Chief among them was my mother. She needed support. She needed to know she wasn't alone. She needed to know that Adam mattered.
So I went.
My sister and I met with Mom the morning before the funeral. It was scheduled for 10 AM, and we sat at her house with her for a couple of hours before heading to the funeral home.
About a half hour before it was time to go, she looked at me. "Can you say something? At the funeral? It'd mean a lot to me if you did."
There's only one answer.
"Yeah. Of course."
And I pull out my phone, and I start typing, hoping I can write something coherent through the weird blend of dread, sorrow, disappointment, and exhaustion. Something true, but not cruel. Something comforting, but not treacly. Something Adam would have liked.

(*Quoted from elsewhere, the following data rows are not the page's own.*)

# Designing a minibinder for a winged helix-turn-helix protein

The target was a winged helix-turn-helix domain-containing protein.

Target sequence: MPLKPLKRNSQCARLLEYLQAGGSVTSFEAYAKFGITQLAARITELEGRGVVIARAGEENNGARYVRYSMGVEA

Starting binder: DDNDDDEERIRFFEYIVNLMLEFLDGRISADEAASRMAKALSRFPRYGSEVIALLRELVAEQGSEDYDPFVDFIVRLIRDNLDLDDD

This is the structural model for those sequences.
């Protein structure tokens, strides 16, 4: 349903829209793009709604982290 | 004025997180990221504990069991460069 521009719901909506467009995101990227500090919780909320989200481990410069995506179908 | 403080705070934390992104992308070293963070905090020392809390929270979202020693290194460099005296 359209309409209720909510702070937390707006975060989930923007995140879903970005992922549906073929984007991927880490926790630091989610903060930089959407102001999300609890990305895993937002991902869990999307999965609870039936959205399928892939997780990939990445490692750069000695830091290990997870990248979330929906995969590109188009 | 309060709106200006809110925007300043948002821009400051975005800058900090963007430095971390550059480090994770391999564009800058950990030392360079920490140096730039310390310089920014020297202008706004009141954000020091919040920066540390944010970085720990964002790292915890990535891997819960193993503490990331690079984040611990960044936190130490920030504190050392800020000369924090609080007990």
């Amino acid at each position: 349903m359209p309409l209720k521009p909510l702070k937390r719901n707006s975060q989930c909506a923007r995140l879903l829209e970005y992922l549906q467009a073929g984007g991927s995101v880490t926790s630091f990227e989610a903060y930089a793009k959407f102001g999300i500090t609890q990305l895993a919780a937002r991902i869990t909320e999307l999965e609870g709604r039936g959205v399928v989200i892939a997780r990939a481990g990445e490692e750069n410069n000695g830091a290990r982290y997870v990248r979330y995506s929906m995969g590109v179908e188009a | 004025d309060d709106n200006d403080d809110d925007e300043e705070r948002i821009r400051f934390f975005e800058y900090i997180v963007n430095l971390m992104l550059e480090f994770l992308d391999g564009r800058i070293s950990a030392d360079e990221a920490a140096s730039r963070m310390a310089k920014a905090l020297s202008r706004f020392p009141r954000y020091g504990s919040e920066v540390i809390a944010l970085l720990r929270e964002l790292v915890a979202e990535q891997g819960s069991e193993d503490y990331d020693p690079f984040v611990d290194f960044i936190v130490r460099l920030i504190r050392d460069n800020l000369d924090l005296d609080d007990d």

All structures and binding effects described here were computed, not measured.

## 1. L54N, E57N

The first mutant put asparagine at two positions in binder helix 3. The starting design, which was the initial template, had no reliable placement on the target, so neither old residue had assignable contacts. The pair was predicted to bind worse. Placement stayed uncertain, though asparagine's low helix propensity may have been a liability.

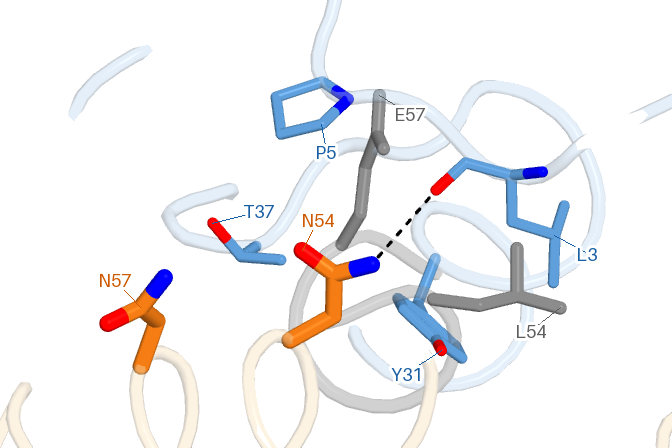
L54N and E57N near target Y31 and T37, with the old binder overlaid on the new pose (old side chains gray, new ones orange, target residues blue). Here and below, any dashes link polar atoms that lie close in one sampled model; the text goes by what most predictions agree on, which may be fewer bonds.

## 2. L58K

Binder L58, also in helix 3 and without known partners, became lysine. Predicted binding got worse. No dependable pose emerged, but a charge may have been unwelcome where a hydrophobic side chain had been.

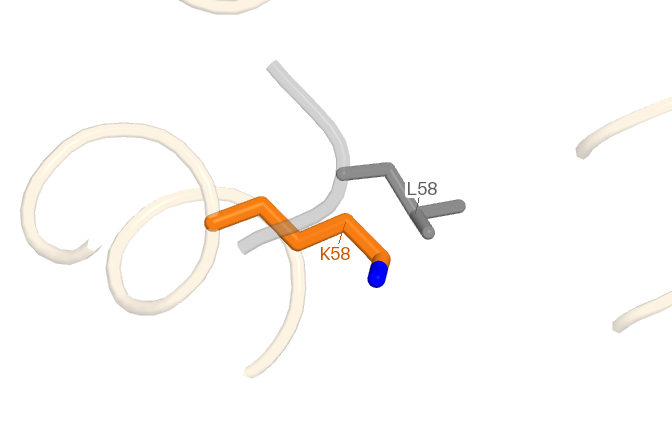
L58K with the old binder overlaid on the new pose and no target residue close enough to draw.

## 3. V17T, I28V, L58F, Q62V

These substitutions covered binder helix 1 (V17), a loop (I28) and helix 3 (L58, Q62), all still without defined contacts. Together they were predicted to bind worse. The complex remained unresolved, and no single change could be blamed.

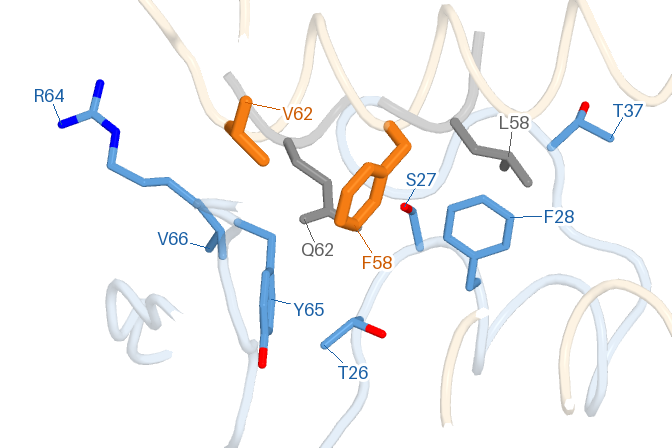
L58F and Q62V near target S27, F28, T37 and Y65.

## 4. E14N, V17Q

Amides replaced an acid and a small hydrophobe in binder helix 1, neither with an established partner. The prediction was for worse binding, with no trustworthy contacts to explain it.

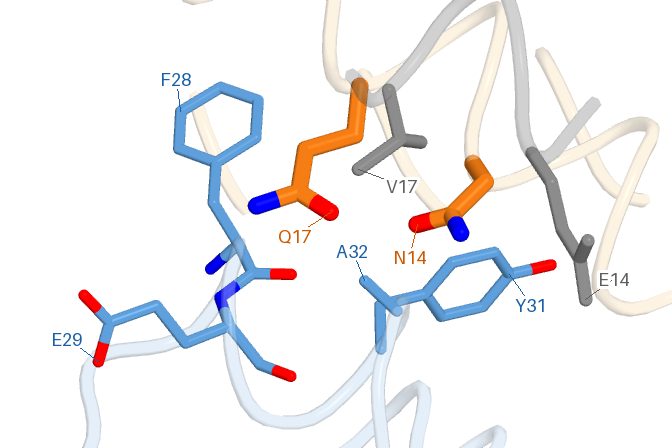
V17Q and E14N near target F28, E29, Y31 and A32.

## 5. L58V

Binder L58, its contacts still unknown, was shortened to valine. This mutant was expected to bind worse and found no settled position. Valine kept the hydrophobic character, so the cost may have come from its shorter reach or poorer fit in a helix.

We get to the funeral home. It's surprisingly crowded. Given his troubled history, I think my brother would have been amazed to have drawn so many family and friends. And I have something written. The service begins. I'm scheduled between the song "Go Rest High on the Mountain" and the reading of his obituary.
The song ends. I walk up onto the short stage, look out over the faces of kith and kin, and I remove my glasses. Expressions of the grieving are the enemy of a coherent delivery. And I begin.

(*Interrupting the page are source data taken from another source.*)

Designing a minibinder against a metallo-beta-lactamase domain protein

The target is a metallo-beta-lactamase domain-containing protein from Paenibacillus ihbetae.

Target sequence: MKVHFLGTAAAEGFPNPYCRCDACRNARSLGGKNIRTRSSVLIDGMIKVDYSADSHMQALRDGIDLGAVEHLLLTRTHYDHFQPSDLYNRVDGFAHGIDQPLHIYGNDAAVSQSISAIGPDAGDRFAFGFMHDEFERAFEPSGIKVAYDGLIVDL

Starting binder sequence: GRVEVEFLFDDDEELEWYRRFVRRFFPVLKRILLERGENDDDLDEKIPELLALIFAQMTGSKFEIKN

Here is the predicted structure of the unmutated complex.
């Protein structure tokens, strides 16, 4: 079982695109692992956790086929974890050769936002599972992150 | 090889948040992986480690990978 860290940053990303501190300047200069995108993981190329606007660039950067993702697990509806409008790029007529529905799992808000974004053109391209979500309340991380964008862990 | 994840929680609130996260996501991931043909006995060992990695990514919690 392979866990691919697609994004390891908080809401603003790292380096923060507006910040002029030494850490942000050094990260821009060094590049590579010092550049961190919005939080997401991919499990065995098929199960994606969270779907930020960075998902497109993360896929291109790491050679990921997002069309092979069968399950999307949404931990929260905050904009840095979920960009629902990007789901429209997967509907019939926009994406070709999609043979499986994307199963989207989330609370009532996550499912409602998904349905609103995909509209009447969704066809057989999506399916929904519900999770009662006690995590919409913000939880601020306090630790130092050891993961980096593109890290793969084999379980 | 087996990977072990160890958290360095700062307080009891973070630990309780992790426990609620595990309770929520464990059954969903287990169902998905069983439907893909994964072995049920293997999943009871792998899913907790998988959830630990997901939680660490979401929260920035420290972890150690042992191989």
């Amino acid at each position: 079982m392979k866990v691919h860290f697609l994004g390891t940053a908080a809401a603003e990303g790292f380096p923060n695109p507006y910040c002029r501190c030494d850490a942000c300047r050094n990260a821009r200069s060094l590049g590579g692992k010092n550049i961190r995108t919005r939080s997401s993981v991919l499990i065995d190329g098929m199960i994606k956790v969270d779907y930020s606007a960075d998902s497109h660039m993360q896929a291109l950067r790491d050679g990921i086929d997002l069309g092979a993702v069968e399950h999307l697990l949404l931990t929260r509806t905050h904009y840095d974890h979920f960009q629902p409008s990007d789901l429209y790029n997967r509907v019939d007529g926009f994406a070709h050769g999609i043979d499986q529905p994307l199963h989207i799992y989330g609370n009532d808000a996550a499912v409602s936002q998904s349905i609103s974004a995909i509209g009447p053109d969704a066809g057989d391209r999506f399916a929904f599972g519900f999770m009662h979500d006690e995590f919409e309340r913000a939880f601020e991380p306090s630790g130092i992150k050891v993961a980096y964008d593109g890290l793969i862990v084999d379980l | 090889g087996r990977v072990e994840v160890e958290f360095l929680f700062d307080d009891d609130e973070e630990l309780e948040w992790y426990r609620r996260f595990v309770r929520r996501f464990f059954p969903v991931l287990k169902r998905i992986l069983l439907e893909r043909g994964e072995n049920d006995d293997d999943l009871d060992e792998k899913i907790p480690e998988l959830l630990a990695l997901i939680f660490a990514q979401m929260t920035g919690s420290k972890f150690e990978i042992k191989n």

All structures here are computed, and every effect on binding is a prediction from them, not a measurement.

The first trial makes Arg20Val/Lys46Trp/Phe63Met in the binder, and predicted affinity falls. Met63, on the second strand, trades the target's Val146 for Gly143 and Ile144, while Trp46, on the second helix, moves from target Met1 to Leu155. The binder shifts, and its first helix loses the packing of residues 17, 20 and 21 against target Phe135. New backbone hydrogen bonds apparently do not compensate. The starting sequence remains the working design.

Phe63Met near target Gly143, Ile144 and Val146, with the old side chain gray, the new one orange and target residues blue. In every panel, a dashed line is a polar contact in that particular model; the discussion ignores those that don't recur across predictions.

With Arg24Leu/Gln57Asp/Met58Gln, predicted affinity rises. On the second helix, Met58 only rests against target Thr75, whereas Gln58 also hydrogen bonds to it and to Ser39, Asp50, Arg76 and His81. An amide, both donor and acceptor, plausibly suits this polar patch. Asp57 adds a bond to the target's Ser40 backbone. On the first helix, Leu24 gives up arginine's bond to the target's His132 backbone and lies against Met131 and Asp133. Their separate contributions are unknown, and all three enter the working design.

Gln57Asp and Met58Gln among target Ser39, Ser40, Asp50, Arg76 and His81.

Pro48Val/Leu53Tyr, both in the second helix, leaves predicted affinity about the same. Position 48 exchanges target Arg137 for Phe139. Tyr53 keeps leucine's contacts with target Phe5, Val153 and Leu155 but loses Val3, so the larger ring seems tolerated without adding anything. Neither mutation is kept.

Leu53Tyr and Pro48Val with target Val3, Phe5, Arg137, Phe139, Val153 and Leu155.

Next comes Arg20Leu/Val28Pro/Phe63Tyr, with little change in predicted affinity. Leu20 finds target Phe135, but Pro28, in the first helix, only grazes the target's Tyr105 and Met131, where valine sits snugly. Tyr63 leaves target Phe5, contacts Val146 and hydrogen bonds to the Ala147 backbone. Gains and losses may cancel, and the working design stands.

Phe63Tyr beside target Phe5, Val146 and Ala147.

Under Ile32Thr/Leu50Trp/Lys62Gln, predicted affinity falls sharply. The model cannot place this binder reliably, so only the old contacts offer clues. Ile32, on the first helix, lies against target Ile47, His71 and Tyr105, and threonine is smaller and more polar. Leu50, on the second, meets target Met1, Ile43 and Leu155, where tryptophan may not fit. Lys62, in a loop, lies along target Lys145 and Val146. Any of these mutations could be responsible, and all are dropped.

"Love is like air. You need it. It flows into and out of us. It connects us. We are made to give it and to receive it.
We often don't realize when we have it. It's just there. Like breathing, it's just something natural. But, just like air, we sure know when we don't have it.

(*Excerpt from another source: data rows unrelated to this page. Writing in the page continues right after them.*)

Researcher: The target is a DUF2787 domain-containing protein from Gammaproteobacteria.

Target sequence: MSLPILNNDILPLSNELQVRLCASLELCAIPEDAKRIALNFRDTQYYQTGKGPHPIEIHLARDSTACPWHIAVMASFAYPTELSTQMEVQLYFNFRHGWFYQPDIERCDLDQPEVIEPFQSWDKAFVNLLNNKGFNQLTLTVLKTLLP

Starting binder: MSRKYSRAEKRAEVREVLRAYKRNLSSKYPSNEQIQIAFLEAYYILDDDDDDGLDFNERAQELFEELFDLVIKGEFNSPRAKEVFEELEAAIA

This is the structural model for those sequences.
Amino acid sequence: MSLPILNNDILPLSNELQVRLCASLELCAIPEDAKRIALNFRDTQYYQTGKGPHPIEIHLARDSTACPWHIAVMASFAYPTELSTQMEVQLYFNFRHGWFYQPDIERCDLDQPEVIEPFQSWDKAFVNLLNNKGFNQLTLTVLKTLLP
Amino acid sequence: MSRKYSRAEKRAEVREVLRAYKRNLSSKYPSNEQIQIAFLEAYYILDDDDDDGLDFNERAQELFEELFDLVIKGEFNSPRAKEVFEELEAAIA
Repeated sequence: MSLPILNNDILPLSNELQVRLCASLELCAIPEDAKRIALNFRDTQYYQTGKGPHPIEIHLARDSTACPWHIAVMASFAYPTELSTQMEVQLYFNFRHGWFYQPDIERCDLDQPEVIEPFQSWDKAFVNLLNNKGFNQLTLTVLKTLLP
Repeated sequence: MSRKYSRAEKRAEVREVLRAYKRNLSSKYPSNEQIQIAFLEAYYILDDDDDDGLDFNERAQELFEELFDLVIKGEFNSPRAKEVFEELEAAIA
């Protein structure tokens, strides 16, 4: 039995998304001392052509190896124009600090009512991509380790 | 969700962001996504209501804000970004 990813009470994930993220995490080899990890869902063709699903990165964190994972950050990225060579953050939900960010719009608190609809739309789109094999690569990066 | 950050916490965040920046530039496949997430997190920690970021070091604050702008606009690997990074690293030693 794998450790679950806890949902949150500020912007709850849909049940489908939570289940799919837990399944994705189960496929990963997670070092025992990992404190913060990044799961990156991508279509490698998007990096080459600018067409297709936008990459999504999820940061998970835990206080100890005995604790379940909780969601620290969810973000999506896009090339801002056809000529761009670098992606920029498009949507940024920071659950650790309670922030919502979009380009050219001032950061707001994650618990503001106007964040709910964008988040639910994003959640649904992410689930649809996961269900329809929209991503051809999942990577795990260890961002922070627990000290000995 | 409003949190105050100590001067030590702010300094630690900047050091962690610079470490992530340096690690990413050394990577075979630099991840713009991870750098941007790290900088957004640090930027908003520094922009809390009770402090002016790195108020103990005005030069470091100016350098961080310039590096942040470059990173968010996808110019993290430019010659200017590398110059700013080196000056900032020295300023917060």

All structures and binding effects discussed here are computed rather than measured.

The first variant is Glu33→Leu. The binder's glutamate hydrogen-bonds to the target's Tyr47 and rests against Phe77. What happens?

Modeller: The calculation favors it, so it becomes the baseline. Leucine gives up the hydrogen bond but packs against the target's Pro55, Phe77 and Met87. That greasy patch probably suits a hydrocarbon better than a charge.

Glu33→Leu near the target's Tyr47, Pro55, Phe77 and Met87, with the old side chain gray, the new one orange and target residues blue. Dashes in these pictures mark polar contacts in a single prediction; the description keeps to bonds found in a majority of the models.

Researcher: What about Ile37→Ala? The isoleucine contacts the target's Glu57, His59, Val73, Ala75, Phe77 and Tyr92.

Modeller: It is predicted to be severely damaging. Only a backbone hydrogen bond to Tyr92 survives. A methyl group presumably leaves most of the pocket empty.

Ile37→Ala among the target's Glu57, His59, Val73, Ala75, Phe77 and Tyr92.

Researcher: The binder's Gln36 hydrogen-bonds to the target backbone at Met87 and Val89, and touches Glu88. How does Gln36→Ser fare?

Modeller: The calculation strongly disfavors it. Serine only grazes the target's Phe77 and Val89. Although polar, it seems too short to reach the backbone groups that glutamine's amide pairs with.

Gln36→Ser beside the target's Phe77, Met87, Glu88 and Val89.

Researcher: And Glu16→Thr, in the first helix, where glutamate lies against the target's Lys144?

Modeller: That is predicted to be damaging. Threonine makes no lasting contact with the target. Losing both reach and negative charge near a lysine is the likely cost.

Adam was loved. That started early. Growing up, I'd always been a little jealous of how Dad seemed to favor him. When work needed to happen, Dad took me. When he wanted a fishing buddy, he took Adam. What I had selectively forgotten was being a five-year-old boy, and throwing a monster fish dad had just caught back into the lake, and saying, 'Catch it again, Daddy, catch it again!' So, maybe Adam was the better fishing buddy after all. But, I digress.
We all know, we can't stay kids forever. Adam grew up, and then he grew a family of his own.
Of course, things changed. But not love. That remained. That you're all here proves that.
A man knows when he is loved. What more can we ask out of life than that?
Adam was my brother. And I loved him."
Imperfect words for an imperfect soul. But it was the best I could do.